Arm Workouts for Women
Thursday, February 23rd, 2012Here are a couple of different arm workouts for women that many personal trainers use for their clients. As you look at some of these different arm workouts for women pay close attention to how they are described. There may be ways you can blend these into your everyday lifestyle and be working out without even knowing it!
Please be sure to check with your physician before taking on any new exercise or diet regiments.
1 – Bicep Curls
This is something that anyone can do, just about anywhere, and of course if you have little hand weights, this is the best way to get started. If you are someone who works on the phones all day or you have your own office or cubicle, keep a few of these under your desk. Just curl your biceps and lift the barbells up to your shoulders and back down again. They are very effective and are one of the easier arm workouts for women.
2 – Skull Crushers
Ideally this is one of those arm workouts for women that you are going to want to do at home, or at the gym. But if you have the opportunity and the imagination, well just go with it! You are going to want to lie down for this, lift the hand weights up over your head with your arms out straight. Again this is something you can do from home. Lifting your arms over your head and hold for a couple of seconds, before slowly bringing them down.

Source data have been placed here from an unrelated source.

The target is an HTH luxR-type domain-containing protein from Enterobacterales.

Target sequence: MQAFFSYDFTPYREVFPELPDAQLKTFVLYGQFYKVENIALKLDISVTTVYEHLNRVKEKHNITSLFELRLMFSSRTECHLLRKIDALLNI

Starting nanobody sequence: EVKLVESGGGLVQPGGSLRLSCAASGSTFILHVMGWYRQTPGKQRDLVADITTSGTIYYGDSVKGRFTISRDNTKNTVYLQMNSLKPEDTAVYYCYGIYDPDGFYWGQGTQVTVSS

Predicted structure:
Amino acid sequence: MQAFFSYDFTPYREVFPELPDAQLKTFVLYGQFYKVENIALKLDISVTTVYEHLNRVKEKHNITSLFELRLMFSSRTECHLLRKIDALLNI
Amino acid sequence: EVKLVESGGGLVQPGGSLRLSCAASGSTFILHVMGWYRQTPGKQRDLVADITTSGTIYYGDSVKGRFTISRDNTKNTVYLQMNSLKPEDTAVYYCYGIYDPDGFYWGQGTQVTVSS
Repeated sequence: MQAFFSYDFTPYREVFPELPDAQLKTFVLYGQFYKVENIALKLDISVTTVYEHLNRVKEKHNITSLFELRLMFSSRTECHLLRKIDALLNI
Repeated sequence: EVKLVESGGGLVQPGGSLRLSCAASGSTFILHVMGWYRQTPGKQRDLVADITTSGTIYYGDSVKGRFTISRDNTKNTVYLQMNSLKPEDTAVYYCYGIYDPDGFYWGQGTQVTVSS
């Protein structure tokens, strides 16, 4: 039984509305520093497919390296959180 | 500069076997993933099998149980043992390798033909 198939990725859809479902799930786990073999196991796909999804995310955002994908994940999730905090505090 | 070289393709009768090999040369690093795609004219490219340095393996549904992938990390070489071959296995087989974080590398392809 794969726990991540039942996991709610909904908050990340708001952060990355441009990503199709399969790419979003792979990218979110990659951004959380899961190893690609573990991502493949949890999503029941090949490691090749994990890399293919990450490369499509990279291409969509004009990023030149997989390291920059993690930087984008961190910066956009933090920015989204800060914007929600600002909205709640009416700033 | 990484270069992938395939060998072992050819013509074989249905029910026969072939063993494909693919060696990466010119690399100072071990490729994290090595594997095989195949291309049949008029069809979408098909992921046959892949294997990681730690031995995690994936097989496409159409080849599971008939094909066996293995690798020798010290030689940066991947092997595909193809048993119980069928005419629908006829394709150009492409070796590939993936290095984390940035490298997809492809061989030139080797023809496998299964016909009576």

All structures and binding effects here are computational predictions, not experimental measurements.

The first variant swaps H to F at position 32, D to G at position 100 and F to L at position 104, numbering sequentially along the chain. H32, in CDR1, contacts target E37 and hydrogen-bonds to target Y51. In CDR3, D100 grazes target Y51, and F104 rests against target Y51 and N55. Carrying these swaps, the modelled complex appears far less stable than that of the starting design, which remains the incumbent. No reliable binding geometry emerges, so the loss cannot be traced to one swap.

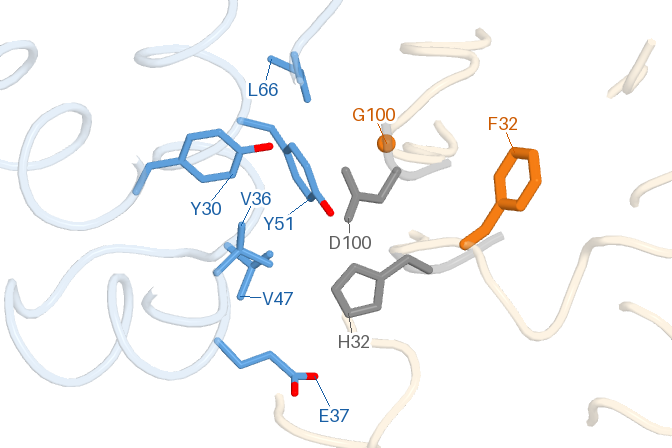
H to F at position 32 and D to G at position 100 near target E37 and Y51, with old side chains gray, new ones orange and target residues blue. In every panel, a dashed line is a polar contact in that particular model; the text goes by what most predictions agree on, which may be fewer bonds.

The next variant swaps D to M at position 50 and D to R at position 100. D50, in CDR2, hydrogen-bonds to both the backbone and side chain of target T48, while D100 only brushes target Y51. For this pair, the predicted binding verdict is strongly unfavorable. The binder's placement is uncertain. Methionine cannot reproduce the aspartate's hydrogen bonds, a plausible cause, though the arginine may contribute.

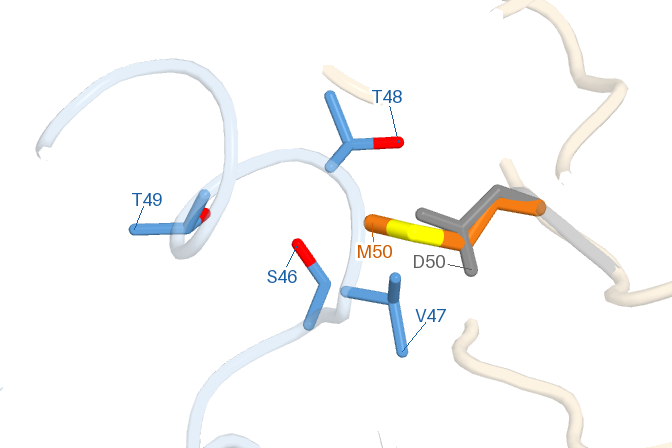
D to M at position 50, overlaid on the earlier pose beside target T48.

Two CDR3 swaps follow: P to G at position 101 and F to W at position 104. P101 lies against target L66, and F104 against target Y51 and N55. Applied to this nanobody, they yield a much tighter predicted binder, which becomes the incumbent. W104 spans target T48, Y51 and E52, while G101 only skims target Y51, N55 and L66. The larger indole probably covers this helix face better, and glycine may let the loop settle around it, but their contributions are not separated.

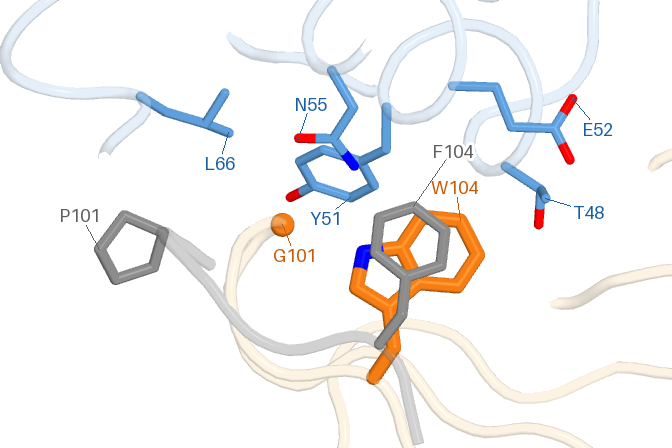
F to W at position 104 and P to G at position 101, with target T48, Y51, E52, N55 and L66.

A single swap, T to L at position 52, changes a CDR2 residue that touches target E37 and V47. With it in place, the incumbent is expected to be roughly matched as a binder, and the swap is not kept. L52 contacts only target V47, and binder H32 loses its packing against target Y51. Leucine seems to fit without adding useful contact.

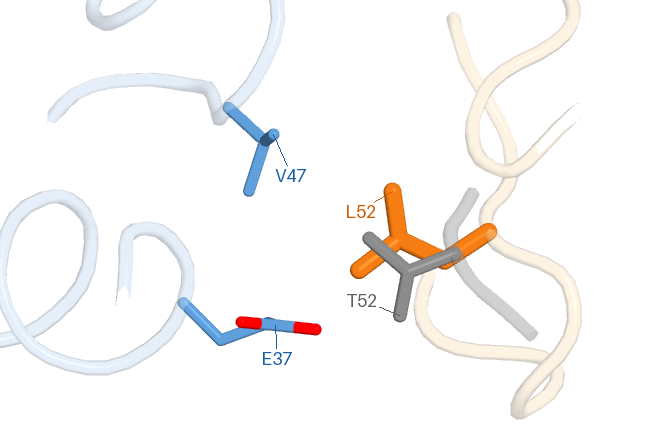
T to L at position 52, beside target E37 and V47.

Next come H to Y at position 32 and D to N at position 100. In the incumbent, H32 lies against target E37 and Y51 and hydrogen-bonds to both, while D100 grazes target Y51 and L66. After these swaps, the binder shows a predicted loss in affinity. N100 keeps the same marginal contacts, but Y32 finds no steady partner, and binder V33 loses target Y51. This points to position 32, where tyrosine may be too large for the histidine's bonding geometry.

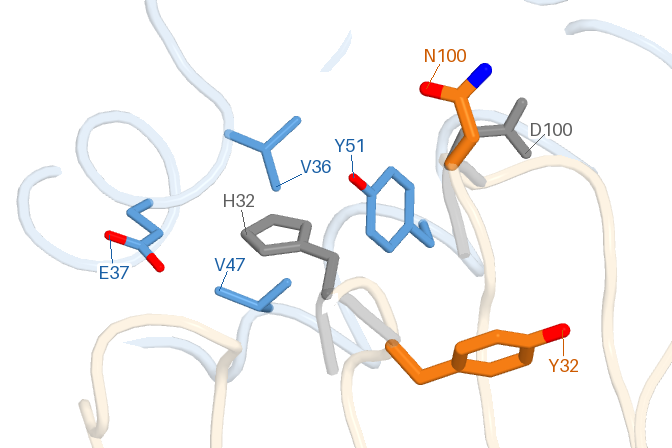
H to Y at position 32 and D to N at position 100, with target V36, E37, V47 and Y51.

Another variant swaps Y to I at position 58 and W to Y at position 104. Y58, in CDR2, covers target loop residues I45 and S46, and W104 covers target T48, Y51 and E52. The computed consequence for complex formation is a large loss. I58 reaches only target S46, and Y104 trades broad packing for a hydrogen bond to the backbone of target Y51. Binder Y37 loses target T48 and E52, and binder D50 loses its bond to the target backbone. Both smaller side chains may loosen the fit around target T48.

It’s very easy to get creative with your arm workouts for women. These are just two different options but again, look around your house for other ideas. Can you carry the laundry basket up over your head on your way to the laundry room? Or perhaps you can hand wash all of your vehicles one weekend. I understand how busy most women are, which is why you integrate the arm workouts for women into your daily lifestyle and kill two birds with one stone.